> _Problem statement_
Pull every line with "interferase" from the entries below.

> _Data for this task_
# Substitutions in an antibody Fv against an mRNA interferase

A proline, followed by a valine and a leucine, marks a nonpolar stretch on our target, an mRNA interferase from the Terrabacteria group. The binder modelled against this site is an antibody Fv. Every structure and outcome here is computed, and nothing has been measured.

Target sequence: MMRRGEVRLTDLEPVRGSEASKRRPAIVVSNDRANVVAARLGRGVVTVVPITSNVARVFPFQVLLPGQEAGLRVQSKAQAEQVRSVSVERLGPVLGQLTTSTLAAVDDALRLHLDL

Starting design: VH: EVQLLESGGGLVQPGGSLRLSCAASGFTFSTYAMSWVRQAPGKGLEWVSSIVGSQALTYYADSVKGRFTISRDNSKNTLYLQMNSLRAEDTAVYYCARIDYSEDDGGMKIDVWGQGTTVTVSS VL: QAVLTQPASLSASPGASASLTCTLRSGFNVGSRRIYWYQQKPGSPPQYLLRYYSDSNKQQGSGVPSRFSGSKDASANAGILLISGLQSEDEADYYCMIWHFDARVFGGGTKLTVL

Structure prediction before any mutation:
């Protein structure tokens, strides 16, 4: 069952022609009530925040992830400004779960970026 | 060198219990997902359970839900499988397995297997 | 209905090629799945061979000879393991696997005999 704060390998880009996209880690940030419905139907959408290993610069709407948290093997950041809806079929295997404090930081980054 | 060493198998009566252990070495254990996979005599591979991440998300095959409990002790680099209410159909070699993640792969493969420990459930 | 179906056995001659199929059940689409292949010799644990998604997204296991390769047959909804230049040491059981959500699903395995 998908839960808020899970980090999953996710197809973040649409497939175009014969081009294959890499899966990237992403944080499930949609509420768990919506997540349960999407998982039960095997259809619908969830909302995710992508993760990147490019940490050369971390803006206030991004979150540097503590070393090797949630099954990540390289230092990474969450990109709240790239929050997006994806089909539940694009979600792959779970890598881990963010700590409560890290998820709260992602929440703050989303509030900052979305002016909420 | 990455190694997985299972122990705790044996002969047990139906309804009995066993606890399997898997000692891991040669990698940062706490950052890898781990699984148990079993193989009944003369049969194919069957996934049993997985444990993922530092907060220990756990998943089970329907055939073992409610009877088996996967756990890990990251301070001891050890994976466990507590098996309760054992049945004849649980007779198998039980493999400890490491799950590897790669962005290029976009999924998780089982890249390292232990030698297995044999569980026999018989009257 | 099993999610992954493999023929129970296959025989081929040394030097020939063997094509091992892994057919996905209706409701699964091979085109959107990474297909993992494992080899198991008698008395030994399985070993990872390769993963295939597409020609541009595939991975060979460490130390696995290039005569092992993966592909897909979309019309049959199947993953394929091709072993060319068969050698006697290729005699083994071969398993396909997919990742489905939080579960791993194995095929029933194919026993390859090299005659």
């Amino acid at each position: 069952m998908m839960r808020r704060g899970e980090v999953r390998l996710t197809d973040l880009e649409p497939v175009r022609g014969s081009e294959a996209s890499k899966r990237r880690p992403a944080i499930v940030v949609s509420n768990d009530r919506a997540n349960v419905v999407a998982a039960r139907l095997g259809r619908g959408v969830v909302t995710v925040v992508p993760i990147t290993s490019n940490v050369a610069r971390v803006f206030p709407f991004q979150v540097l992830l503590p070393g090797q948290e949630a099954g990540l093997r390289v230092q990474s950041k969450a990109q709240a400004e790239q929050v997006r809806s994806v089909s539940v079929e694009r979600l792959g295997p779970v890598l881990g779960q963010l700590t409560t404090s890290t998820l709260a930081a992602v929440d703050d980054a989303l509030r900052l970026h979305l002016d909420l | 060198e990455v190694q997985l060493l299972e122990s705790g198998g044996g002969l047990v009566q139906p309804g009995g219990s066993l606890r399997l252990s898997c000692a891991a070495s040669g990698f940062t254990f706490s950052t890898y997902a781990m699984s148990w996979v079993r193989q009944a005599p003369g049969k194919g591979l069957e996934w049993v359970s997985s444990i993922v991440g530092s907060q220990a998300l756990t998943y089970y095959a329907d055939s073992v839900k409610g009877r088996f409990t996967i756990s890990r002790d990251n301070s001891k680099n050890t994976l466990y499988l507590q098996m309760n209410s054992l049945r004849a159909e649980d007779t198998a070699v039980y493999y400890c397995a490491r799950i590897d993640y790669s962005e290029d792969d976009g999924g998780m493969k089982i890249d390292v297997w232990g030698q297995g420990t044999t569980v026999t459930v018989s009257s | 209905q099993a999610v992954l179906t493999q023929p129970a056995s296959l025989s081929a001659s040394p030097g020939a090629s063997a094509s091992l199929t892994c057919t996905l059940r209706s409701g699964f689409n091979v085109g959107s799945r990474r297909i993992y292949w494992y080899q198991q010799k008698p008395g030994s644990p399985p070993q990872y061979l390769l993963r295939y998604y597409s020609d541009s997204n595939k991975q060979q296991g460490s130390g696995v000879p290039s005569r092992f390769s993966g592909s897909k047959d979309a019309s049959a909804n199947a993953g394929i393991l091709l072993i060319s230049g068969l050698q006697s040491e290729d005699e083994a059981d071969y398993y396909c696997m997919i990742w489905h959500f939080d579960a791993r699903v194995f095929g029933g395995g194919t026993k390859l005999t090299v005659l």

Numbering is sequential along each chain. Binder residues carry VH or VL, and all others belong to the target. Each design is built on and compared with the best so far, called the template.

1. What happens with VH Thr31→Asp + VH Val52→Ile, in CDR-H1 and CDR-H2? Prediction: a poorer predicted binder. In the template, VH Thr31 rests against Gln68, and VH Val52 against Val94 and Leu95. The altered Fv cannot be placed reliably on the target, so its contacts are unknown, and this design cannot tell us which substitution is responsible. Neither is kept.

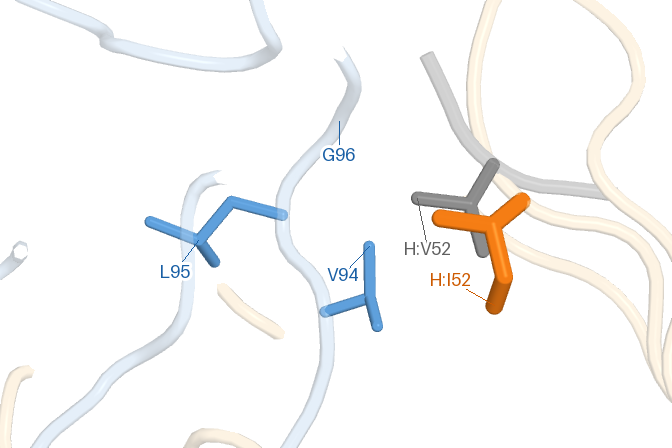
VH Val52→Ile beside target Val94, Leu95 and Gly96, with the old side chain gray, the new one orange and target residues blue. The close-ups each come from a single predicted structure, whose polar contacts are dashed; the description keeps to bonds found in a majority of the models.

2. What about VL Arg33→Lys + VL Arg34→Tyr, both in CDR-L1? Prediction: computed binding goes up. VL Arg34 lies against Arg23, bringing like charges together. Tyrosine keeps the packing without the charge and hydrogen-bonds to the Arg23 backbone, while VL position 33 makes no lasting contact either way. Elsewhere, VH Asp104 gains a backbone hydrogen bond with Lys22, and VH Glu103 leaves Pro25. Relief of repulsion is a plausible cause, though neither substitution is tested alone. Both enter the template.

> _Exercise output_
# Substitutions in an antibody Fv against an mRNA interferase
A proline, followed by a valine and a leucine, marks a nonpolar stretch on our target, an mRNA interferase from the Terrabacteria group. The binder modelled against this site is an antibody Fv. Every structure and outcome here is computed, and nothing has been measured.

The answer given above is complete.